● **WHAT YOU NEED TO DO**
Required from the data below: the exact lines starting at the line containing "Valine 24 to alanine" and ending at the line containing "Predicted binding is", with both ends kept and all pictures dropped.

● **MATERIALS PROVIDED**
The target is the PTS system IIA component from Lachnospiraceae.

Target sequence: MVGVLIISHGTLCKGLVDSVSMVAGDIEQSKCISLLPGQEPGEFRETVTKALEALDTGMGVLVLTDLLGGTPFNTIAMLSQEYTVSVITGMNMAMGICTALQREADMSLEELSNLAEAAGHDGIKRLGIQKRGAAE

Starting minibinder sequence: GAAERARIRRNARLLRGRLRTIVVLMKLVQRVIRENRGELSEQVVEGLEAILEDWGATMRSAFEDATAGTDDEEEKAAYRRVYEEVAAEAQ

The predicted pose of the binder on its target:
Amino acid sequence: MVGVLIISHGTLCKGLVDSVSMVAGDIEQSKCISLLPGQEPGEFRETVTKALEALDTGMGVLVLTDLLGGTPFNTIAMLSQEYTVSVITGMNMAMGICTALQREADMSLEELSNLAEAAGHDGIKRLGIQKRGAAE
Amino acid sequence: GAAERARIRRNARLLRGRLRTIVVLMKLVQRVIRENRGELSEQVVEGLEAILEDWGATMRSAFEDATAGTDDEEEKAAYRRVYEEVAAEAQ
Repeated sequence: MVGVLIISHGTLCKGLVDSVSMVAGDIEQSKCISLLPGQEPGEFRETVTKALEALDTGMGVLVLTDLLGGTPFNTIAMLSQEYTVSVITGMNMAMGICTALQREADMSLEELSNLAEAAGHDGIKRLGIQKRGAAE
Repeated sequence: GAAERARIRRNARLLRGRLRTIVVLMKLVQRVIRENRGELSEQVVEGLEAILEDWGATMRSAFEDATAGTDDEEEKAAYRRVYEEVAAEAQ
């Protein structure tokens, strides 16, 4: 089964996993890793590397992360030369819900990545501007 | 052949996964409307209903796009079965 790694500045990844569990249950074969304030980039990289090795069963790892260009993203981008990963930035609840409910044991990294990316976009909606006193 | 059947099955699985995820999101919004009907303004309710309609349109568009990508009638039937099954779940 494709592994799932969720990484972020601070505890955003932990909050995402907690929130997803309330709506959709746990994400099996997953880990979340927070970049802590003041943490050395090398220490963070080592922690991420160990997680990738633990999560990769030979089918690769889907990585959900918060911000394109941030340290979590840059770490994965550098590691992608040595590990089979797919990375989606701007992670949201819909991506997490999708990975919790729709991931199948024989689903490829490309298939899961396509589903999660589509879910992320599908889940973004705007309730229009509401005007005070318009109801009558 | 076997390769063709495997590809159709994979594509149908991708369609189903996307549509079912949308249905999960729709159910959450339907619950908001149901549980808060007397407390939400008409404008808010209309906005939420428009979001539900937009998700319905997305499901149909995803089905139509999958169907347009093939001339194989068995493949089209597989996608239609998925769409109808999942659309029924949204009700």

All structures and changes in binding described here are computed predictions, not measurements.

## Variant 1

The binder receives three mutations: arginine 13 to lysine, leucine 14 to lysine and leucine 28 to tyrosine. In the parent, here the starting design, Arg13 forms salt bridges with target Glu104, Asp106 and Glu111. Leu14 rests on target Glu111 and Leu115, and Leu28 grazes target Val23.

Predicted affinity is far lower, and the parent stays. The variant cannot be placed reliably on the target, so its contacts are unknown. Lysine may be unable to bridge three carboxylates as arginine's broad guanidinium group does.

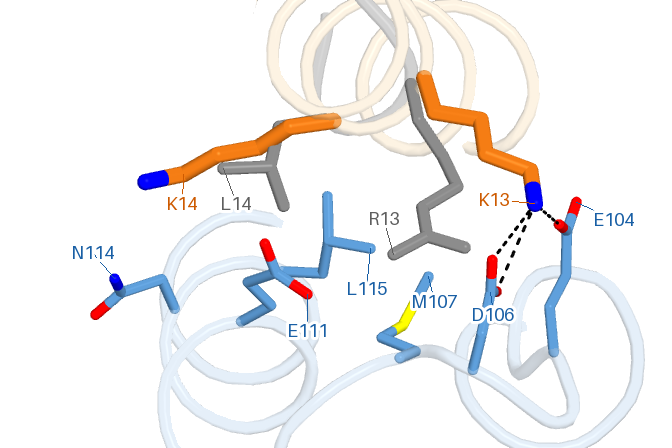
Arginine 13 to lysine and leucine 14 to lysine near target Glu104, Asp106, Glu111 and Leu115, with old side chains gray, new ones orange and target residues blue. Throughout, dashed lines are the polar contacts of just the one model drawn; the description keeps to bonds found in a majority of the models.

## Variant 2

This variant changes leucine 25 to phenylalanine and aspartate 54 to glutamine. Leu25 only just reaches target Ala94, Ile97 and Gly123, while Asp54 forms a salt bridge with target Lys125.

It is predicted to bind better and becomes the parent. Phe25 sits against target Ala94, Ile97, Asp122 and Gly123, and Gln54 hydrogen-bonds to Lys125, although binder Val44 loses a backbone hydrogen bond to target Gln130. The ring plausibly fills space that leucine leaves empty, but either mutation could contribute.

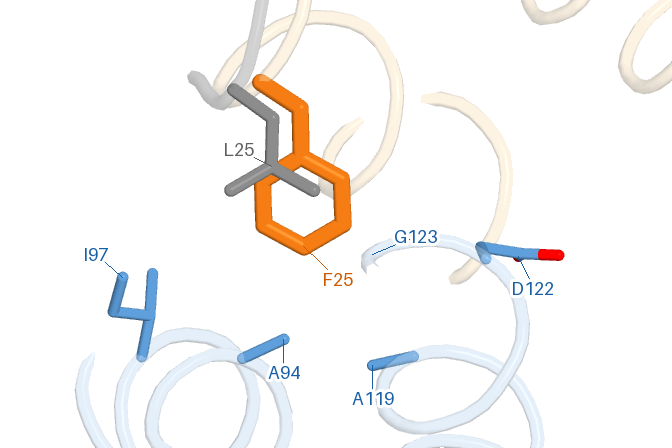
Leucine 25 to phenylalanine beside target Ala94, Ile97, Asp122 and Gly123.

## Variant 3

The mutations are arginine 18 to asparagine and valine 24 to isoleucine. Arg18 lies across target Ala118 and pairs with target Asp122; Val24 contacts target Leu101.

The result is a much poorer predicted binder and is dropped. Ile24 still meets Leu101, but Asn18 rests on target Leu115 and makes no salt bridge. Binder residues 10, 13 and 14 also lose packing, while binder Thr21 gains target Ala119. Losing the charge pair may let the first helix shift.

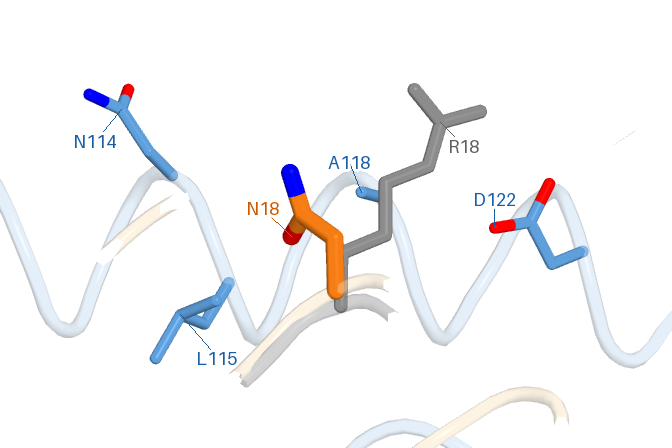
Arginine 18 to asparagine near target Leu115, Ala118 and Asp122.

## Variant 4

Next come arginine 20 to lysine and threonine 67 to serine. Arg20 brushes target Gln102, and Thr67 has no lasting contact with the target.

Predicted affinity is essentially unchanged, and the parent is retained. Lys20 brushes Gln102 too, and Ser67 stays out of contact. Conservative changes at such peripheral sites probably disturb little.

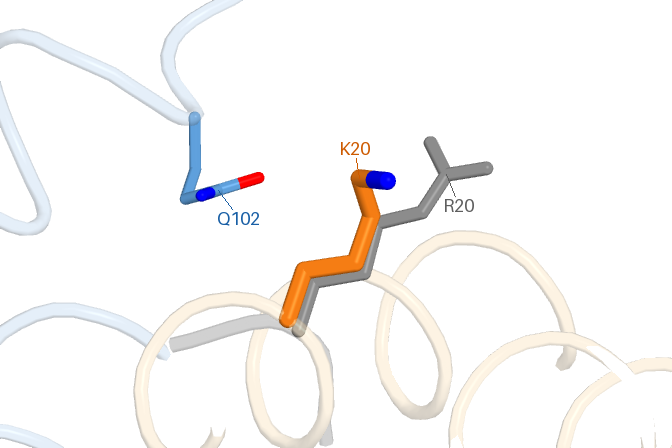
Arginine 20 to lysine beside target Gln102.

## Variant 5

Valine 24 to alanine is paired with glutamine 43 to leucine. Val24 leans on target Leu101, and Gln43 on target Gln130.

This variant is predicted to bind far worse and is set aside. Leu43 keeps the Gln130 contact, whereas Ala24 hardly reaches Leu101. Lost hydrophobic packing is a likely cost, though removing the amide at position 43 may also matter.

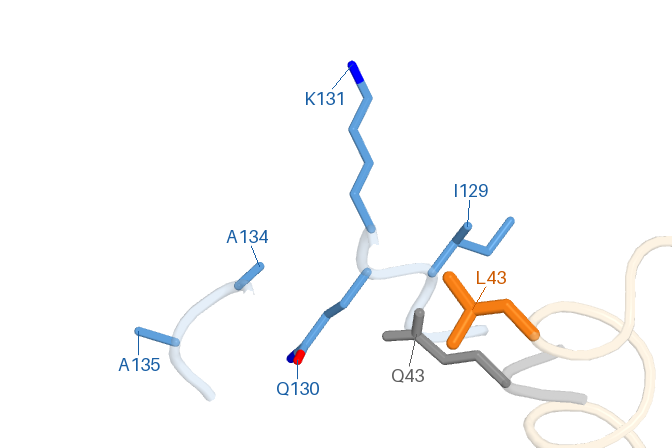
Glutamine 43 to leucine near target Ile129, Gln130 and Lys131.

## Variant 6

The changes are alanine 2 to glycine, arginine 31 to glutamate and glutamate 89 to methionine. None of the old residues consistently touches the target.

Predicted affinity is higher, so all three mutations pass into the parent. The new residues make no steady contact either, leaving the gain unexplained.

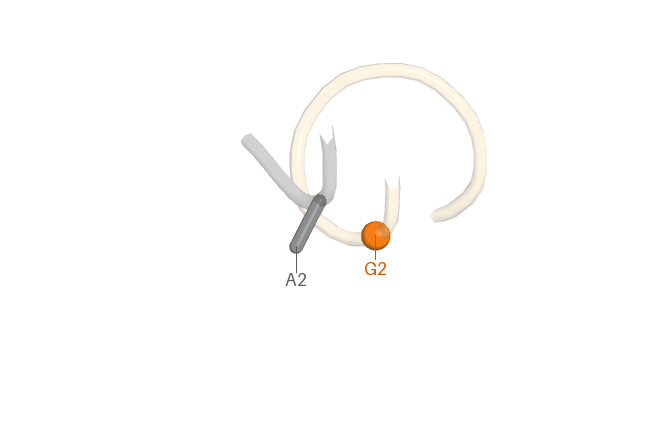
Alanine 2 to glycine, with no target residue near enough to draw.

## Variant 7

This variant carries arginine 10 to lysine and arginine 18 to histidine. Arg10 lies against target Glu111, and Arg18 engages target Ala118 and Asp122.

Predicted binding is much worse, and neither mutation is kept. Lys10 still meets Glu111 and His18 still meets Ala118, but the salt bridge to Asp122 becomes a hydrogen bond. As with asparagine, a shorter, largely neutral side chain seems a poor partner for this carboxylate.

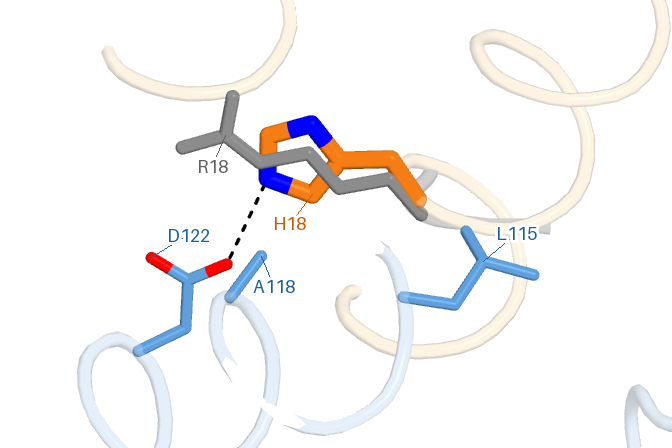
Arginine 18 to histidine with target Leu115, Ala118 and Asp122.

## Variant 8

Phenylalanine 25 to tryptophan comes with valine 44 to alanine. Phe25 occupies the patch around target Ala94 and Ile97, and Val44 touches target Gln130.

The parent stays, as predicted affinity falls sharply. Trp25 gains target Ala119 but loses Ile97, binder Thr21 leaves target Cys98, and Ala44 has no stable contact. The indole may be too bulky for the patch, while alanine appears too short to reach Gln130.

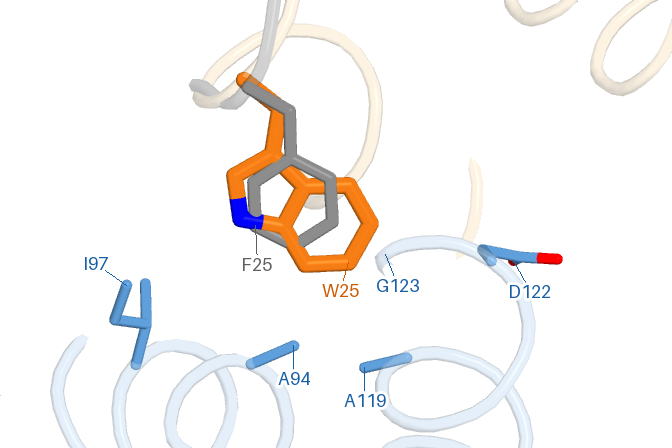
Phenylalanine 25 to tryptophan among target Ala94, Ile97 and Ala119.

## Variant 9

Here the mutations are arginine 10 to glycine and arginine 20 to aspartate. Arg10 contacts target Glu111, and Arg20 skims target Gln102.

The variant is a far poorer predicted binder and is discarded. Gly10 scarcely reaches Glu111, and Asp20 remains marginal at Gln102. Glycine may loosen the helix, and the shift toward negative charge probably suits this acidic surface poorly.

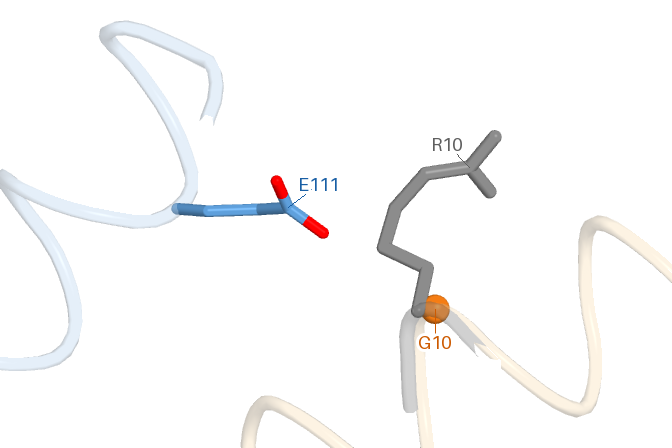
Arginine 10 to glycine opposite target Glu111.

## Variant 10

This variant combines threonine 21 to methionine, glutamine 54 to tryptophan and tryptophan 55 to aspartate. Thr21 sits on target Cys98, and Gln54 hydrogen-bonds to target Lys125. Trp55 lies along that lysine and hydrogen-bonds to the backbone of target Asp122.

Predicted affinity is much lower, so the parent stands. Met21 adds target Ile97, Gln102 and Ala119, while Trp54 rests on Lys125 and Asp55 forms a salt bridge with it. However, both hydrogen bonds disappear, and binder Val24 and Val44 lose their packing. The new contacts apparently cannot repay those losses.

● **YOUR RESPONSE**
Valine 24 to alanine is paired with glutamine 43 to leucine. Val24 leans on target Leu101, and Gln43 on target Gln130.

This variant is predicted to bind far worse and is set aside. Leu43 keeps the Gln130 contact, whereas Ala24 hardly reaches Leu101. Lost hydrophobic packing is a likely cost, though removing the amide at position 43 may also matter.

Glutamine 43 to leucine near target Ile129, Gln130 and Lys131.

## Variant 6

The changes are alanine 2 to glycine, arginine 31 to glutamate and glutamate 89 to methionine. None of the old residues consistently touches the target.

Predicted affinity is higher, so all three mutations pass into the parent. The new residues make no steady contact either, leaving the gain unexplained.

Alanine 2 to glycine, with no target residue near enough to draw.

## Variant 7

This variant carries arginine 10 to lysine and arginine 18 to histidine. Arg10 lies against target Glu111, and Arg18 engages target Ala118 and Asp122.

Predicted binding is much worse, and neither mutation is kept. Lys10 still meets Glu111 and His18 still meets Ala118, but the salt bridge to Asp122 becomes a hydrogen bond. As with asparagine, a shorter, largely neutral side chain seems a poor partner for this carboxylate.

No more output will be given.